奎因沒有看向夏沁.輕蔑着拋下最後一句話後.在衆人的簇擁下.離開了.
房間裡.又再度一片黑暗.
夏沁着急着立刻掏出自己的手機.結果因爲手心裡全是汗.手機一個打滑摔在了地上.越忙越亂.夏沁趴在地上急忙去撿手機.結果.她忽然聽見了簡念若有若無的氣聲.斷斷續續.根本聽不真切.
“簡念……你說什麼.”夏沁急忙俯身而上.努力豎起了耳朵.
“……小……沫……”
夏沁聽了老半天.終於聽出了他口中這兩個字的發音..錢小沫.
她皺了皺眉.一面心急火燎地撥打着救護車的電話.一面呢喃道:“真是連自己命都不要了……”

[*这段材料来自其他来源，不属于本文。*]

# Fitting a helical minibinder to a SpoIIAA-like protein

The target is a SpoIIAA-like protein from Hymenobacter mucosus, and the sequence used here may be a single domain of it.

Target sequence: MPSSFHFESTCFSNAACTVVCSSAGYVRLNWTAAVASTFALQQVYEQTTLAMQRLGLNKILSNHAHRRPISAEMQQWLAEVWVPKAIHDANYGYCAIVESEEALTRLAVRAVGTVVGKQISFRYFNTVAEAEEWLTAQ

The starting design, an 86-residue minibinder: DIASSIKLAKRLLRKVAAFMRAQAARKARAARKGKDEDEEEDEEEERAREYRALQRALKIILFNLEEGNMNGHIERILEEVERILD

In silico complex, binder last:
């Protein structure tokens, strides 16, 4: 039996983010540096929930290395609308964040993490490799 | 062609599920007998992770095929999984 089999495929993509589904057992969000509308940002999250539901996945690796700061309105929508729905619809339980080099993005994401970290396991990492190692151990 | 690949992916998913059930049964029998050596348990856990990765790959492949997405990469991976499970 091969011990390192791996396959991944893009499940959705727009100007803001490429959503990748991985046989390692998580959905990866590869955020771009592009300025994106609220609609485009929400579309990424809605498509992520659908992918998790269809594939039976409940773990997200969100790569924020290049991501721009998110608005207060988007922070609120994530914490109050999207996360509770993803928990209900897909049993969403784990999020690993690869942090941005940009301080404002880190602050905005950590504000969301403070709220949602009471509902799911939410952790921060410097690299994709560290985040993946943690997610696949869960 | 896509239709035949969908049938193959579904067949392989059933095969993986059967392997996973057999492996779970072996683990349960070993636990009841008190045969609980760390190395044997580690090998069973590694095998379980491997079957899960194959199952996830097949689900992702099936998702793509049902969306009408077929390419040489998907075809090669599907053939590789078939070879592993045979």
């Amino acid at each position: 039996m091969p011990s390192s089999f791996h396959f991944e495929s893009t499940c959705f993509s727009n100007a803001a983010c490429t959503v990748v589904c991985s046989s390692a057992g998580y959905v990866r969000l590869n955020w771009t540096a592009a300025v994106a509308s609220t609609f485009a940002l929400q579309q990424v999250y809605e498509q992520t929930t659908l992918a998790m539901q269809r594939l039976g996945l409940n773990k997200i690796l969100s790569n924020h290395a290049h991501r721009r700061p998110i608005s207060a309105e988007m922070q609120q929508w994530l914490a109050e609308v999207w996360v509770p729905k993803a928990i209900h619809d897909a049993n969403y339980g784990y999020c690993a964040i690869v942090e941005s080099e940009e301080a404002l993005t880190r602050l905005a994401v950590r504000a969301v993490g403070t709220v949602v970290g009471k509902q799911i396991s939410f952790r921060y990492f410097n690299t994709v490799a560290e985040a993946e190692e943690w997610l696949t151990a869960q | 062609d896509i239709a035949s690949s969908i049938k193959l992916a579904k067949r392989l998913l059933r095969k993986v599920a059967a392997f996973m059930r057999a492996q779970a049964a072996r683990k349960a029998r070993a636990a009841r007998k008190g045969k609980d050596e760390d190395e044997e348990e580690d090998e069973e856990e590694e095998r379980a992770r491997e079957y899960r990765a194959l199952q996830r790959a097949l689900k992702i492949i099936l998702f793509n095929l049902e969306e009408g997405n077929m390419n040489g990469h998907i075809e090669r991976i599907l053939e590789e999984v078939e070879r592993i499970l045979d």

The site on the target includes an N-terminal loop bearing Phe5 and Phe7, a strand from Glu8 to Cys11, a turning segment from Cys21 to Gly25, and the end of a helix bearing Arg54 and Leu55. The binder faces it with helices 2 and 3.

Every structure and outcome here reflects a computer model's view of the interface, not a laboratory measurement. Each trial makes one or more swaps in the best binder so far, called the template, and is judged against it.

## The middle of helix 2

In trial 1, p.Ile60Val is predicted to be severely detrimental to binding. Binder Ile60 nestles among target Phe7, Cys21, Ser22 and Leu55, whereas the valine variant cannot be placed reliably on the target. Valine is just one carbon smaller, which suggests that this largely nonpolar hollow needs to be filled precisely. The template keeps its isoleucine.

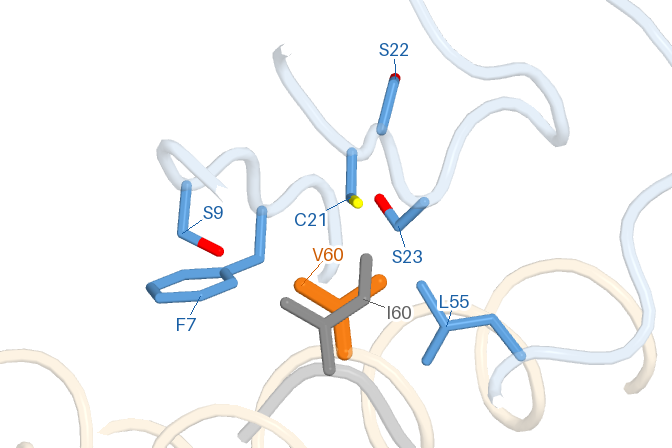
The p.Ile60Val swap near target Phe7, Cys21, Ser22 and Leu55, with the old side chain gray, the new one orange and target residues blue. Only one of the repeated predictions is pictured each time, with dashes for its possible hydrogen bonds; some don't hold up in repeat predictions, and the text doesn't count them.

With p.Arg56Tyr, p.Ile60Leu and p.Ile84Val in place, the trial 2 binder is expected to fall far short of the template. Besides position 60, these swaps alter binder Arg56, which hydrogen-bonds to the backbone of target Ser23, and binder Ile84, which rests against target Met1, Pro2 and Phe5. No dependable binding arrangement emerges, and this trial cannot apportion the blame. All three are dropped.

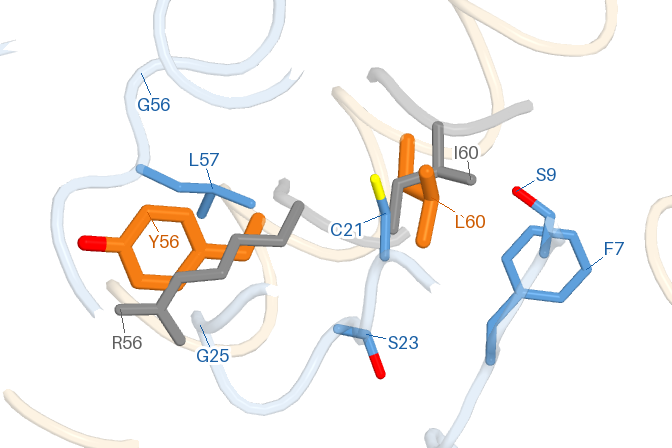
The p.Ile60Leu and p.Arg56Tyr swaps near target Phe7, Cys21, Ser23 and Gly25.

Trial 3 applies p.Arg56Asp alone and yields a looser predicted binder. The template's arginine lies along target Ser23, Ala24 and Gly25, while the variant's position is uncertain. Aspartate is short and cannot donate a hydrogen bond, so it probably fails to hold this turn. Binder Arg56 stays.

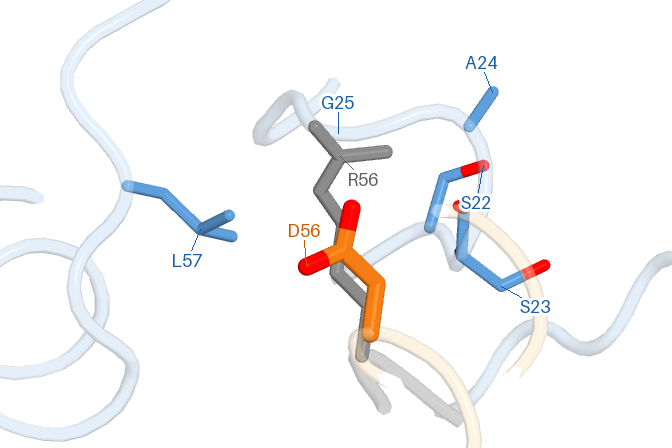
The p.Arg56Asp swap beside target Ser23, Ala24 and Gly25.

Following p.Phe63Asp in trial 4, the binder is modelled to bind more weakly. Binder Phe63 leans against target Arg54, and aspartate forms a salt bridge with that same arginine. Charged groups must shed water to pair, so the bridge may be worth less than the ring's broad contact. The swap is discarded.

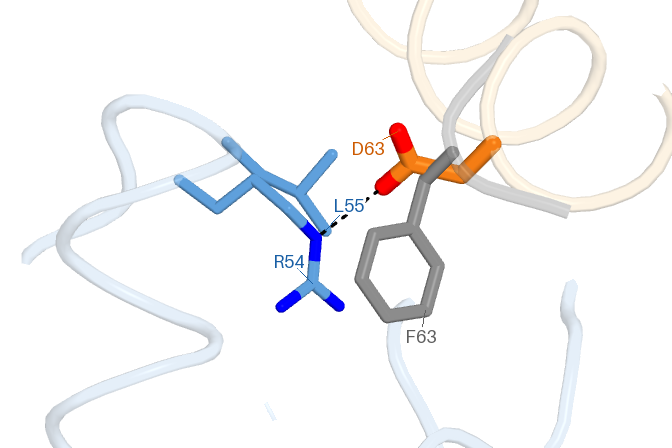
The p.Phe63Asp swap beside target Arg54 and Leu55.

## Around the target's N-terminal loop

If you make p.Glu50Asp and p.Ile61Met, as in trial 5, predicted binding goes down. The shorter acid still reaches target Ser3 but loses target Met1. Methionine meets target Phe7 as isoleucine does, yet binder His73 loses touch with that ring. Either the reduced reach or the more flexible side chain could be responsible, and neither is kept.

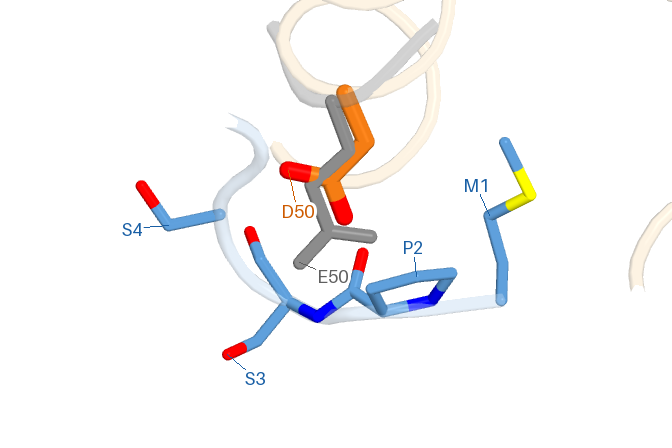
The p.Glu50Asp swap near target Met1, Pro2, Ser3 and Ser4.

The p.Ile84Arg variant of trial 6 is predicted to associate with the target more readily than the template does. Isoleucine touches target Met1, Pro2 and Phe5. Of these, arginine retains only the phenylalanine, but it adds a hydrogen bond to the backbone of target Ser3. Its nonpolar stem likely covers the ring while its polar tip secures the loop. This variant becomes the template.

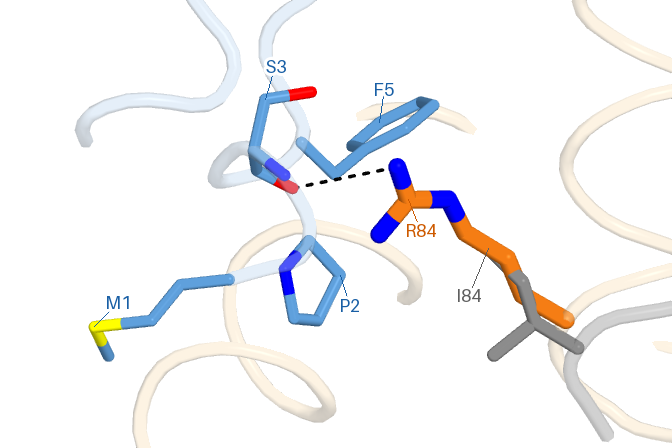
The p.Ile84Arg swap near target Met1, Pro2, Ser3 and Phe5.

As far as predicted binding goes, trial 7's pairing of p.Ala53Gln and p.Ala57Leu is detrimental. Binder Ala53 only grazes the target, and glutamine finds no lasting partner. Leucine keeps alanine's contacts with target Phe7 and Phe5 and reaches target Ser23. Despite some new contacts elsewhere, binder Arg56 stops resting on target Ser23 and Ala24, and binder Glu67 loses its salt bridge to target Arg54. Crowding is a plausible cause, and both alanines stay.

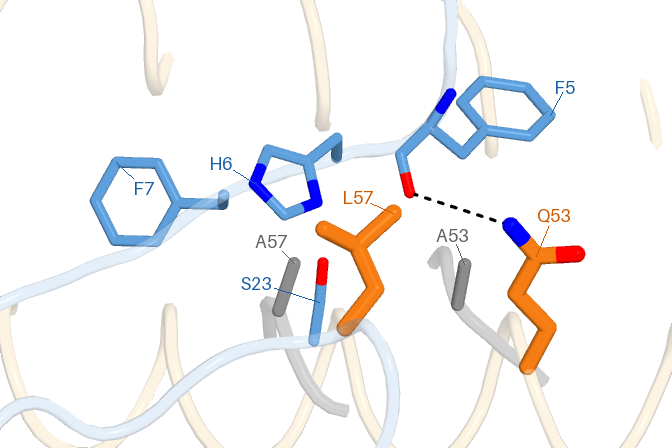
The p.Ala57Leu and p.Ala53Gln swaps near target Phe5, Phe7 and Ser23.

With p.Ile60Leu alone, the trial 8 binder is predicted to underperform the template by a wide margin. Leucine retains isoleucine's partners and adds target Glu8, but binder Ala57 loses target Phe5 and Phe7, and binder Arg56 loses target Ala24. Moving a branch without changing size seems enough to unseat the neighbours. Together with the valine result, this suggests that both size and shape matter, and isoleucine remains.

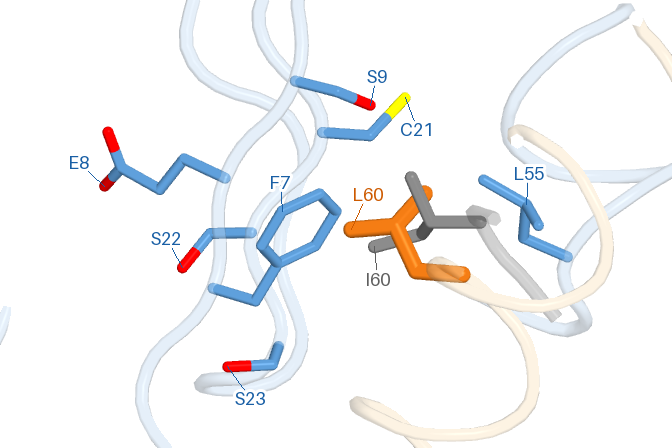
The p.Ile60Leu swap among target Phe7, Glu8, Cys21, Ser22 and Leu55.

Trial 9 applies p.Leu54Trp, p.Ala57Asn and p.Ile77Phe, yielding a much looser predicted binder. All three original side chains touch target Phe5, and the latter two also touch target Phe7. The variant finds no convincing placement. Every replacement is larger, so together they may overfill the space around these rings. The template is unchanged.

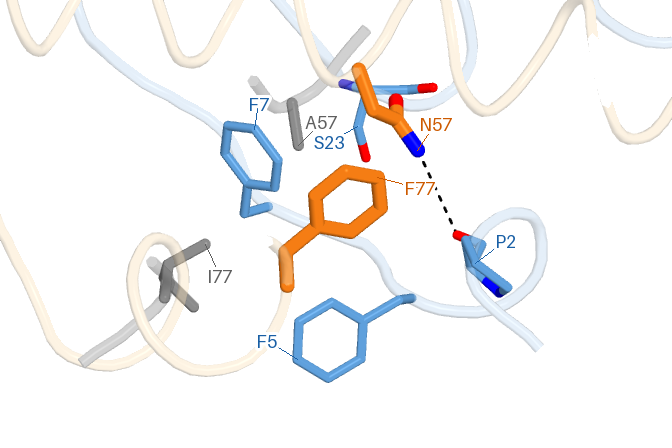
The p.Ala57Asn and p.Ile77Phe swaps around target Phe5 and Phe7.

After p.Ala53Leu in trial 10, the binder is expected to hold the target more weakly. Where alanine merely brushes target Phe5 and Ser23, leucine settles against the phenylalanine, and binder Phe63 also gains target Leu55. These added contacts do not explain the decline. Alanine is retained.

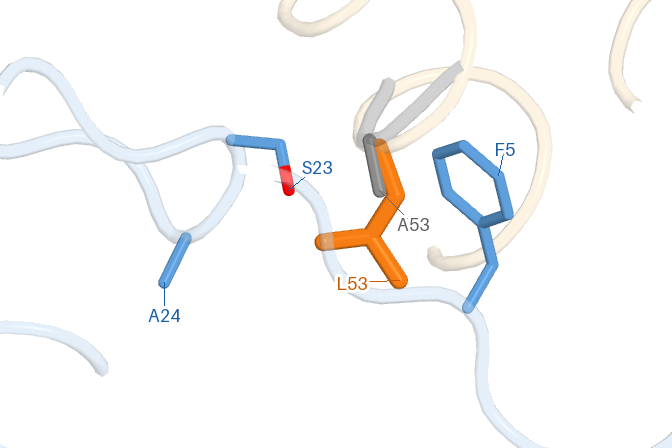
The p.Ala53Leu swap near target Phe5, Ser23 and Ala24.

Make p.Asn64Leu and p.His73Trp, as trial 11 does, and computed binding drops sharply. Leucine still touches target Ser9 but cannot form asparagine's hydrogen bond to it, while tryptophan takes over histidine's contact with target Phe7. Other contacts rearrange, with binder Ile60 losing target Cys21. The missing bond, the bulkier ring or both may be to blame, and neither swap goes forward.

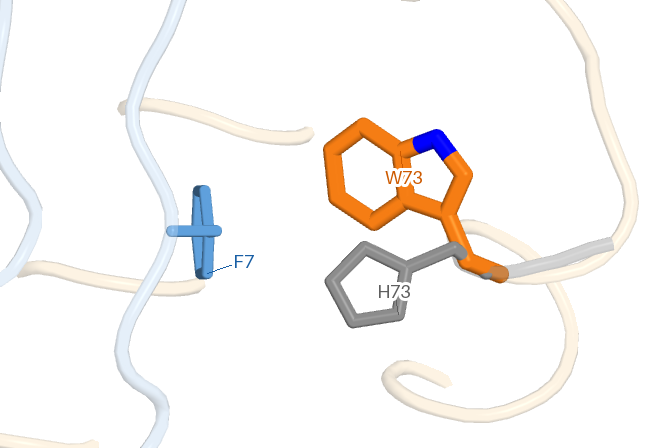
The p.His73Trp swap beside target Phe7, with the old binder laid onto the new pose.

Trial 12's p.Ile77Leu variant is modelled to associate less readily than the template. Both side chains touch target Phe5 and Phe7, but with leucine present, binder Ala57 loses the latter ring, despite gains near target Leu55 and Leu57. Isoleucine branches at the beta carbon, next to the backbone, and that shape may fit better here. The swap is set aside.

夏沁連嘆了三口氣.好不容易費盡力氣救下簡念.可不能眼睜睜看見他死在自己面前啊.
救護車呼嘯着.從生命的那頭趕到了死亡的這頭.就是爲了拯救一切不該放棄的人生.
深夜的大街上車不多.救護車完全暢通無阻.開過街頭的時候.救護車右轉.另一輛黑色的商務車直直開來.正好和救護車擦肩而過.而救護車裡.正是夏沁陪着簡念.車窗上映照出夏沁擔憂着急的側影來.救護車外的商務車裡.錢小沫小鳥依人的靠在雷銘的肩頭上.兩個人身上都纏着紗布.剛從醫院回來.雷銘摟着她的腰.一刻也沒有鬆開.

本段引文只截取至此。